Recorded data:
+++++
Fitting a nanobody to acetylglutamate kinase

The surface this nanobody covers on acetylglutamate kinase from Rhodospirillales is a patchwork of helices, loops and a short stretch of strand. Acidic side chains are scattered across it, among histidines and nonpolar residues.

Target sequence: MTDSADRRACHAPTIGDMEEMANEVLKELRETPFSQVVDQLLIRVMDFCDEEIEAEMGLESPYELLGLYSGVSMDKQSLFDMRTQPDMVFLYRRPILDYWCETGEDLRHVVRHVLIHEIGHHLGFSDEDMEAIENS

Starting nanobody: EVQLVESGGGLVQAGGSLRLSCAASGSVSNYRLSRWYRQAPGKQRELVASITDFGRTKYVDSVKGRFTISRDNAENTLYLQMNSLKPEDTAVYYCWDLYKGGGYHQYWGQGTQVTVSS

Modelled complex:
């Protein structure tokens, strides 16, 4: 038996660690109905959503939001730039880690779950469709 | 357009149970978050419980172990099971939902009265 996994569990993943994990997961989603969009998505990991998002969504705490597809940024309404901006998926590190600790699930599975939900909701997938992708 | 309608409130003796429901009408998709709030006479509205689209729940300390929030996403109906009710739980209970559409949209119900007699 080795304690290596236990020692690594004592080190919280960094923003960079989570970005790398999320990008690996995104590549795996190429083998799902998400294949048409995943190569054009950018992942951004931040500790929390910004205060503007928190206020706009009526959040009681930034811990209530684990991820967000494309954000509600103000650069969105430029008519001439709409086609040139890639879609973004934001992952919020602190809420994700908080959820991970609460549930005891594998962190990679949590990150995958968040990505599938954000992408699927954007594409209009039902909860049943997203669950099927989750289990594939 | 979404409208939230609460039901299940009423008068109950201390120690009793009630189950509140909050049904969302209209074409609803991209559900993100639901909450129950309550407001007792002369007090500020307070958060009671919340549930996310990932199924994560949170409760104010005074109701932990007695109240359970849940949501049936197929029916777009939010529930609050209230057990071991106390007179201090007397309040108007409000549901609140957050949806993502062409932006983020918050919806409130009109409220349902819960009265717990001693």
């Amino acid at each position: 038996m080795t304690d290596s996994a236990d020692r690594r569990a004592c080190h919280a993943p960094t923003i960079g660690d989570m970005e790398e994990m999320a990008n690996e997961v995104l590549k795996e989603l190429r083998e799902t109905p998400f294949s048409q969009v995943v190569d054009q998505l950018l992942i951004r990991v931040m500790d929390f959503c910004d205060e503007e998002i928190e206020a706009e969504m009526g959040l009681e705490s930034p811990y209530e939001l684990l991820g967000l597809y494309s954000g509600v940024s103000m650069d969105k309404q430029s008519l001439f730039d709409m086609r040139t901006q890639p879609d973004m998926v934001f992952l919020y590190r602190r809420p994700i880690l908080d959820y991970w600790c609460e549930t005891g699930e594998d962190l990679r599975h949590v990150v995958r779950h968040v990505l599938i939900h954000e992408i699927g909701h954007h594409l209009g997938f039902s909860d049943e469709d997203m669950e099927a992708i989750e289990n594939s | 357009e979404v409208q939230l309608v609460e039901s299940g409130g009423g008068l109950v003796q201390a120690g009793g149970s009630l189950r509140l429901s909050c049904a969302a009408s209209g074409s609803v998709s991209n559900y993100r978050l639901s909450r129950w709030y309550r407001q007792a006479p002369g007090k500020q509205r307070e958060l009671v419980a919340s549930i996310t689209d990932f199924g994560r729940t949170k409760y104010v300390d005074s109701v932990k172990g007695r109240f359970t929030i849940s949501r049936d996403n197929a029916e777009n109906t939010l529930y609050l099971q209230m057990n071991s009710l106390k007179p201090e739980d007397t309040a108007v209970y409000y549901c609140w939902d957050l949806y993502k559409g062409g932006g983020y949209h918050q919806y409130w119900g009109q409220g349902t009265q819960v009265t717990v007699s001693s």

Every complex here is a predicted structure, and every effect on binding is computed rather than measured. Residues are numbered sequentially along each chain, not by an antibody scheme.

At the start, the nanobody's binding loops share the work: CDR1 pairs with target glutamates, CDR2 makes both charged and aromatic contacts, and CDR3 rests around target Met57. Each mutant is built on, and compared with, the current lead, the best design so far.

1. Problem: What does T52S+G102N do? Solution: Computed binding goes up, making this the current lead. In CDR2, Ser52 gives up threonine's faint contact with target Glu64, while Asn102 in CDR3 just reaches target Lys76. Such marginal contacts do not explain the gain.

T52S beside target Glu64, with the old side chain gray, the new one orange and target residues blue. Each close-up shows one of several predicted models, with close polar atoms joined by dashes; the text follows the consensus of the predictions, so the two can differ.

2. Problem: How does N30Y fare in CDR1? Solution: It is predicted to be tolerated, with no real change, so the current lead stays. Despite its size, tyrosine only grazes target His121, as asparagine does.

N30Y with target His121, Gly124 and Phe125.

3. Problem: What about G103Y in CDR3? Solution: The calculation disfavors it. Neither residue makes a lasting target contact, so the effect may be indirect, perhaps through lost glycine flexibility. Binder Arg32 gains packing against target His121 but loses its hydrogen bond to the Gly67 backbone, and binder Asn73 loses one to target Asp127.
+++++
TASK BRIEF: Exactly as they stand, set down the lines from the top of the data through the line with "The surface this".

ANSWER BELOW:
Fitting a nanobody to acetylglutamate kinase

The surface this nanobody covers on acetylglutamate kinase from Rhodospirillales is a patchwork of helices, loops and a short stretch of strand. Acidic side chains are scattered across it, among histidines and nonpolar residues.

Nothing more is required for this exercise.